January 10, 2019 / 12:35 AM / 2 months ago

Oil rises again but global economic concerns cap gains

NEW YORK (Reuters) - Crude prices edged higher on Thursday, supported by comments from the U.S. Federal Reserve chairman that lifted equity markets, but a more than week-long oil rally slowed as optimism surrounding U.S.-China trade talks faded.

FILE PHOTO: Oil pumps are seen after sunset outside Vaudoy-en-Brie, near Paris, France November 14, 2018. REUTERS/Christian Hartmann

Brent crude LCOc1 futures rose 24 cents, or 0.4 percent, to settle at $61.68 a barrel. The global benchmark posted its first consecutive nine-day winning streak since September 2007.

West Texas Intermediate crude CLc1 ended 23 cents, or 0.4 percent, higher at $52.59 a barrel, also its ninth straight day of gains, that beats a 2010 record.

Earlier in the session, both benchmarks hit their highest in nearly a month. WTI hit a session high of $52.78 per barrel and Brent rose to $61.91 a barrel.

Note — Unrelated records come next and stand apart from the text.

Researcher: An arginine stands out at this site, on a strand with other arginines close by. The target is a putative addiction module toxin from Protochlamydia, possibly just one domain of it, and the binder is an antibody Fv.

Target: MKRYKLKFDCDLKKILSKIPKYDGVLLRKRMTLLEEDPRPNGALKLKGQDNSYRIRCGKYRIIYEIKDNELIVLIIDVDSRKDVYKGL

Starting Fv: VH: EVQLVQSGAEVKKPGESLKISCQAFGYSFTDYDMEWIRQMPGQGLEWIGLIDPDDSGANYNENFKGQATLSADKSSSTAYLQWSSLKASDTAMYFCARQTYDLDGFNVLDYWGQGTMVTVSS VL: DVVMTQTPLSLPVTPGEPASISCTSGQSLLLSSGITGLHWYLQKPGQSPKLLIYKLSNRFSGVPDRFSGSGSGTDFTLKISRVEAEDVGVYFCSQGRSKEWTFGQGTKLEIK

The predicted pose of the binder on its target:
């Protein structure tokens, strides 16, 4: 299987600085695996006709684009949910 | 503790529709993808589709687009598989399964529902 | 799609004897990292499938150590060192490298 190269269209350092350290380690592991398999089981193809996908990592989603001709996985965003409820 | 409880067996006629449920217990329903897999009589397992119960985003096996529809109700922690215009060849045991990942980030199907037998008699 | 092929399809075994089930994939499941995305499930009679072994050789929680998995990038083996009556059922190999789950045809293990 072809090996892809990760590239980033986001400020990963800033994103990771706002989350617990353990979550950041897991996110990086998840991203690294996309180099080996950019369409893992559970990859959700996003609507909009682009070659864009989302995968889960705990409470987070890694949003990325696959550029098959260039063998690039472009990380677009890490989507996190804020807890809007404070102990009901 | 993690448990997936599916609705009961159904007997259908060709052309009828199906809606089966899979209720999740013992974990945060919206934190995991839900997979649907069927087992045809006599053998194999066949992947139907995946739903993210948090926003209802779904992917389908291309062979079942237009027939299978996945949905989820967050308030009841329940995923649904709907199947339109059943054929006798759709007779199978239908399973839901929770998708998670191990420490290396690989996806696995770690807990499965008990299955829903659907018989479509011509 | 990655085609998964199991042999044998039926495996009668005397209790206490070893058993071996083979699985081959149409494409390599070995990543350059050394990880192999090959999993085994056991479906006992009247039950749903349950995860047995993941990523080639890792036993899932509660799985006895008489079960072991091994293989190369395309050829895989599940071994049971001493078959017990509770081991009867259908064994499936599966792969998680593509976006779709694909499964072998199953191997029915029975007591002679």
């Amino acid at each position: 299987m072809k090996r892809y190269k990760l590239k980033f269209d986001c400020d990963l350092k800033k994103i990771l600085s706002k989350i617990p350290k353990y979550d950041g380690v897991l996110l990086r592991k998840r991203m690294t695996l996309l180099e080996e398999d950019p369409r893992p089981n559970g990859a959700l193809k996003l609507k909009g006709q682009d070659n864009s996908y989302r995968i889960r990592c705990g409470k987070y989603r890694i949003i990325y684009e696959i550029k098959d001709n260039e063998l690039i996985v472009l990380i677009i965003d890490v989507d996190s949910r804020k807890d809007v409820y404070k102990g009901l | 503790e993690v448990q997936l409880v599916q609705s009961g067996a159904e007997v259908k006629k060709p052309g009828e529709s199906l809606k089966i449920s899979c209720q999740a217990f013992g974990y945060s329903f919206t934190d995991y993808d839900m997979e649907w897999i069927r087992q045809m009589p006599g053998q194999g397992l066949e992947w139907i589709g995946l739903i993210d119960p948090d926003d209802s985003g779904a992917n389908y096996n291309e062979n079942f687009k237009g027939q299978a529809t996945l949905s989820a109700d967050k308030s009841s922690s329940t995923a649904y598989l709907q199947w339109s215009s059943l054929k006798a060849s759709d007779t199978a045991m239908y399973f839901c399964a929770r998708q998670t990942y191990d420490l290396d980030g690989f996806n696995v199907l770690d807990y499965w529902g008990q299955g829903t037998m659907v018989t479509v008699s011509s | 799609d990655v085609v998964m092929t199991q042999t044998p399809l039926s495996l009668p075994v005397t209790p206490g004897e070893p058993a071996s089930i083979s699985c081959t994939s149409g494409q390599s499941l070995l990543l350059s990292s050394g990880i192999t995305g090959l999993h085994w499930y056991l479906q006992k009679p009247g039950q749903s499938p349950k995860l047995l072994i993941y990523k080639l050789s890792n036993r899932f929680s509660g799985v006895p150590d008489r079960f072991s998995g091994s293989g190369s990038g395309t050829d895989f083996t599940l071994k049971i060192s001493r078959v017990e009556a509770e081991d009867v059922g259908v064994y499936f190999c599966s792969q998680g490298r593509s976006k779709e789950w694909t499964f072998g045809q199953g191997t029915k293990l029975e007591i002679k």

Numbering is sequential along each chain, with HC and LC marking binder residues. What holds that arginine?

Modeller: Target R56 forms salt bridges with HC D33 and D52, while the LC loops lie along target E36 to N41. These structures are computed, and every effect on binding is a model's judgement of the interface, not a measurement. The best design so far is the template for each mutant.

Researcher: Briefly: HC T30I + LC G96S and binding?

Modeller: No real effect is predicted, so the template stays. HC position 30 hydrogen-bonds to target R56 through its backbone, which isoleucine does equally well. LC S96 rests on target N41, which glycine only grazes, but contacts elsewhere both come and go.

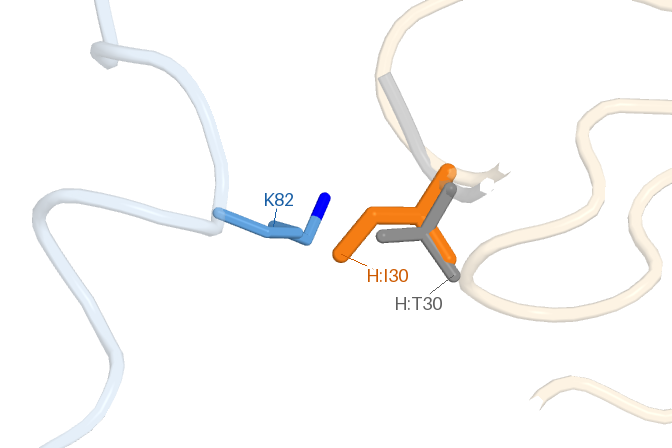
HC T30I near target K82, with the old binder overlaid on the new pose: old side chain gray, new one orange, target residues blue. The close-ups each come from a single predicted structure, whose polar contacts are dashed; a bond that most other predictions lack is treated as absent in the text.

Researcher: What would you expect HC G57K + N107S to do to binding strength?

Global financial markets have climbed recently on hopes that Washington and Beijing would avert an all-out trade war. The two superpowers concluded three days of talks on Wednesday.

But the rise in global markets began to dwindle after the world’s two largest economies issued vaguely positive statements that lacked concrete details.[.N][USD/]

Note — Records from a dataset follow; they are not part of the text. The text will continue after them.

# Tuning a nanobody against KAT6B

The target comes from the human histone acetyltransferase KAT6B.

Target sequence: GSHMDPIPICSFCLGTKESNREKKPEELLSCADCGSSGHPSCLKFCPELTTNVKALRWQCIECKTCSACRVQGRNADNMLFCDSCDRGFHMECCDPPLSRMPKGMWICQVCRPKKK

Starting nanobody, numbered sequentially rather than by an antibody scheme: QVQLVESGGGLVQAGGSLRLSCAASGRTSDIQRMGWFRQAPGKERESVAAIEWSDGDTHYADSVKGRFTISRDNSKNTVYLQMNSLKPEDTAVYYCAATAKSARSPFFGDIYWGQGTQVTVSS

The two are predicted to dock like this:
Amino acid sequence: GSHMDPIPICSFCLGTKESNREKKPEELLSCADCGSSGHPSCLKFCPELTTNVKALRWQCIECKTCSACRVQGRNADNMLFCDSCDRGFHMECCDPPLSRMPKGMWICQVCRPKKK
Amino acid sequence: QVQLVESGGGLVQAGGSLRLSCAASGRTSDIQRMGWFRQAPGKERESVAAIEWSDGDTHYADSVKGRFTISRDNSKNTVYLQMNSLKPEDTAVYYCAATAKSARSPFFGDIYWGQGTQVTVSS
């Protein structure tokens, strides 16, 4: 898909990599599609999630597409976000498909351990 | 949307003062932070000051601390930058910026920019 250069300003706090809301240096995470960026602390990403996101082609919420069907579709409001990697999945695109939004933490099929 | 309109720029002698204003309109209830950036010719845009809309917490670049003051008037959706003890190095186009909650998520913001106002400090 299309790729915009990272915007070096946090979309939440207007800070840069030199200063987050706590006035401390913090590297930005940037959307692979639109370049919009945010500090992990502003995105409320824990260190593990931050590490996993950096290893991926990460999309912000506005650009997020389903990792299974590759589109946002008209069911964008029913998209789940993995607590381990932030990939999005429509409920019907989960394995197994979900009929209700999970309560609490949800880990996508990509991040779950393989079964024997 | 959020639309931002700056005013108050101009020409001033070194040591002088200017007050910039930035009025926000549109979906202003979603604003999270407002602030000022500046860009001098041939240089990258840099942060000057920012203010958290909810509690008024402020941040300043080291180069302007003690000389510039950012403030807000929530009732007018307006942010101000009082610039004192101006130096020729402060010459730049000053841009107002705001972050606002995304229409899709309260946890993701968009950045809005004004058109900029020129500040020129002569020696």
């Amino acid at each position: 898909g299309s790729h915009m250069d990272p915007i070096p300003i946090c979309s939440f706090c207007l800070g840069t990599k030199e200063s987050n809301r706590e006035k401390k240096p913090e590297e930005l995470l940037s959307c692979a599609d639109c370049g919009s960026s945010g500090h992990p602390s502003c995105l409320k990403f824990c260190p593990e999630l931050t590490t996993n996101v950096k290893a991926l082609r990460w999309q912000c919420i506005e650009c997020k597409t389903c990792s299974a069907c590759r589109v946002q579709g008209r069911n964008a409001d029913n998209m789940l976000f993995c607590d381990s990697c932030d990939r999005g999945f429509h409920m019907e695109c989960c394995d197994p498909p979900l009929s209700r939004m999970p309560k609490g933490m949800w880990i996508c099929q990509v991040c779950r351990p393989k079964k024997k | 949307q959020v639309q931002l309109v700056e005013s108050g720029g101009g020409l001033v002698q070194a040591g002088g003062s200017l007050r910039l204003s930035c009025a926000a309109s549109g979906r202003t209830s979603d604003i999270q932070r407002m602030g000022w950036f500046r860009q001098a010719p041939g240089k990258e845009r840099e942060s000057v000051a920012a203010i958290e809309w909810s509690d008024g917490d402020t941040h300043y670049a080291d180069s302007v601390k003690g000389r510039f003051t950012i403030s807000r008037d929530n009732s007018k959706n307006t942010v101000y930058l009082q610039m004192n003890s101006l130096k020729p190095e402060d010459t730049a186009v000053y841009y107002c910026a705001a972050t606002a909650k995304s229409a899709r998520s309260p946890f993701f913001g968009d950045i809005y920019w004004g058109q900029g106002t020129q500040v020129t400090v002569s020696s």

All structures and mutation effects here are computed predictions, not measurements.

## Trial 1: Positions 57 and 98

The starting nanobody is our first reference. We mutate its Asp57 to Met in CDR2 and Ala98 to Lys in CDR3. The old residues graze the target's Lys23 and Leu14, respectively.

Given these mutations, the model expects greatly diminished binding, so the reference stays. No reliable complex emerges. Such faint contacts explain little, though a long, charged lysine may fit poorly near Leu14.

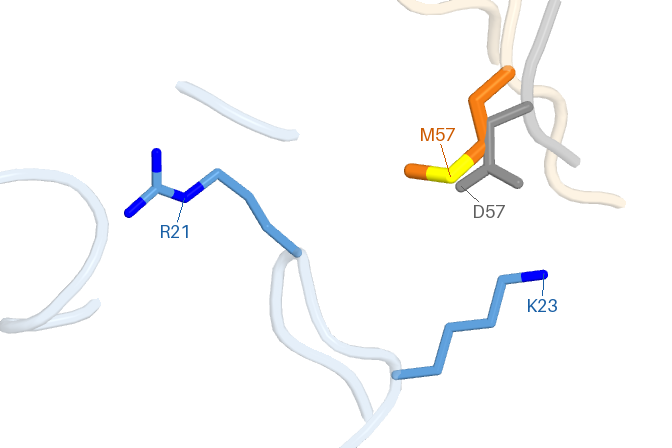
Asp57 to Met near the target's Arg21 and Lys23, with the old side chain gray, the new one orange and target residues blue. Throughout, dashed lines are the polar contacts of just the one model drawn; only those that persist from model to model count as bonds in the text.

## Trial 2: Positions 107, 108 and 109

Comments by Federal Reserve Chairman Jerome Powell on Thursday helped boost riskier asset classes, including oil, late in the session.

Powell said the U.S. central bank had the ability to be patient on policy, but that the Fed would shed significantly more assets than it already has.

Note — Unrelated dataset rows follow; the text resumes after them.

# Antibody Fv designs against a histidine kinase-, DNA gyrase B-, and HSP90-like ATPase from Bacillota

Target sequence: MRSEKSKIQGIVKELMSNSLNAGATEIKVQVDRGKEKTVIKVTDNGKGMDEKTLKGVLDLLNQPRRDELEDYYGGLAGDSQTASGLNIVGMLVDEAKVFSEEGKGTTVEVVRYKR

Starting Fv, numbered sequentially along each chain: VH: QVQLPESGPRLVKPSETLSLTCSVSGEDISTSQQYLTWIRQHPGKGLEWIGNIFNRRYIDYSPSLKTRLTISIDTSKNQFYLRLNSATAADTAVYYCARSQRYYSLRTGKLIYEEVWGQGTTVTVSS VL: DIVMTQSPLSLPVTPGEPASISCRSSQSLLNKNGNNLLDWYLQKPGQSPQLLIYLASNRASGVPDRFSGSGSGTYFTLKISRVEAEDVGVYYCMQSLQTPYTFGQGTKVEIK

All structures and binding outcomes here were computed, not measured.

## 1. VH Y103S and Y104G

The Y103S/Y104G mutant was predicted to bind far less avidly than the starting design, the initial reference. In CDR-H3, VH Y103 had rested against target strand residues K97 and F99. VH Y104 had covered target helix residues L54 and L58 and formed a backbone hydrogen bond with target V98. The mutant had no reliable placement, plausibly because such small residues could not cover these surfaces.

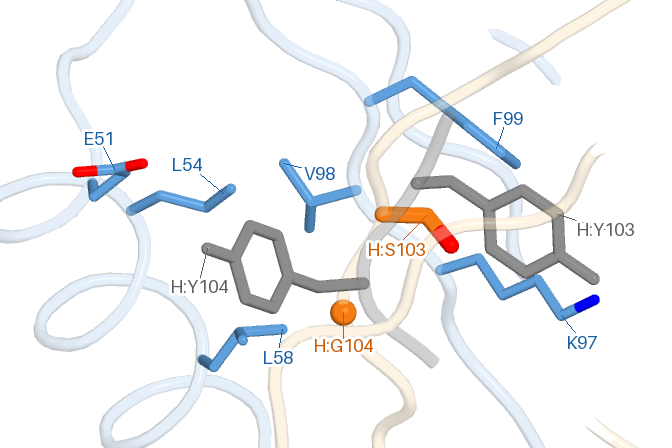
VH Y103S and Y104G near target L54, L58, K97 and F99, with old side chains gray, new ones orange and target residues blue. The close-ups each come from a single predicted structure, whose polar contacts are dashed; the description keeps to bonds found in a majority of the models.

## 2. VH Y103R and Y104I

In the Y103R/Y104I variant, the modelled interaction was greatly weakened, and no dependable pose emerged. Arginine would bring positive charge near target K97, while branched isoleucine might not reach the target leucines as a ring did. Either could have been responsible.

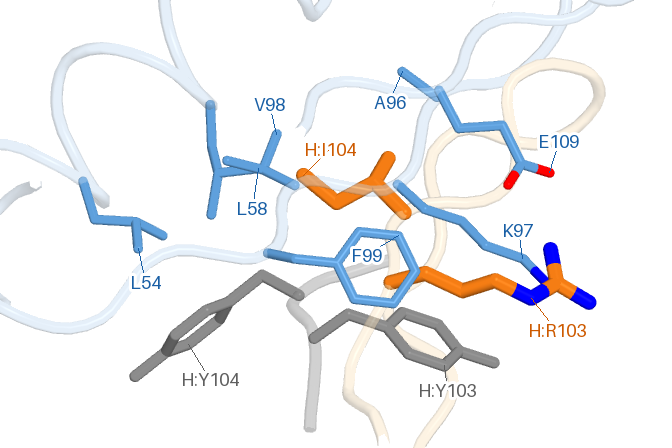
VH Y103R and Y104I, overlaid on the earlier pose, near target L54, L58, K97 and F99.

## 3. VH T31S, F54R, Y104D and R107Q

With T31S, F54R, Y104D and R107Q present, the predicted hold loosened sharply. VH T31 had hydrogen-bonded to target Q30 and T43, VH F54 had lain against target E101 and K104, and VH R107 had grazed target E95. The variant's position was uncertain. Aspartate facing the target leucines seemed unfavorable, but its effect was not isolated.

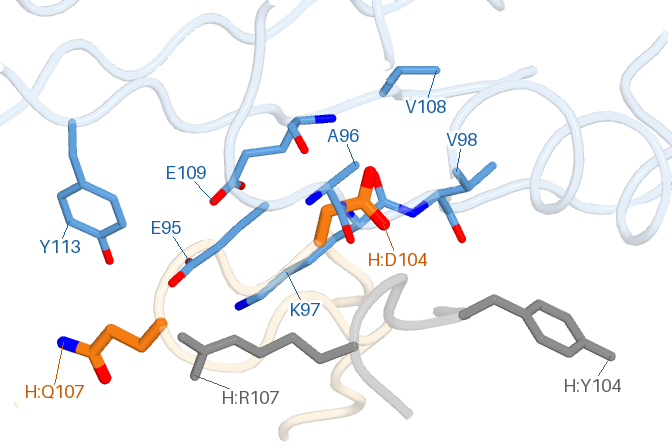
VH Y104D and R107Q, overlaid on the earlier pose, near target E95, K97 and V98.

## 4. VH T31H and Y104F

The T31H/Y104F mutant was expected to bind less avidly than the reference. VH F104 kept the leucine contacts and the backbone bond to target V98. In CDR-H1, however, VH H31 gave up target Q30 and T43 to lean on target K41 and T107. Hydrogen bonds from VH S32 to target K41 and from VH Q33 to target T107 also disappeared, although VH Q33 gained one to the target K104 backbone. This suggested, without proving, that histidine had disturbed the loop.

“It was a mixed message from him, but I think it was sufficiently accommodative,” said John Kilduff, a partner at Again Capital Management. “It’s a continuation of that shift towards easier policies and more assistance to the underlying economy which helped boost crude oil prices.”

U.S. equity markets broadly rose after the comments. [.N] Recently crude futures have tracked closely with Wall Street.

However, investors remained worried about a potential slowdown in the global economy, with disappointing data from China overnight adding to concerns.

China’s producer prices in December rose at their slowest pace in more than two years, a worrying sign of deflationary risks.

Market participants also were paying close attention to global crude supply, particularly a shale boom in the United States. U.S. crude oil production C-OUT-T-EIA has held around a record high of 11.7 million barrels per day since early November, according to government data.

To counter rising U.S. output, the Organization of the Petroleum Exporting Countries and its allies, including Russia, reached a deal to rein in supply that officially began in January.

Barclays forecast that Brent will remain range bound at $55 to $65 per barrel as inventories build in the coming months, while it expects “the market will return to a balanced state” by the second half of 2019.

(GRAPHIC: U.S. oil production, drilling & storage levels - tmsnrt.rs/2GVNTmb)

Iranian Oil Minister Bijan Zanganeh said on Thursday U.S. sanctions against his country were “fully illegal” and Tehran would not comply with them.

The OPEC deal had hung in the balance on concerns that Iran, whose crude exports have been depleted by U.S. sanctions, would receive no exemption and block the agreement.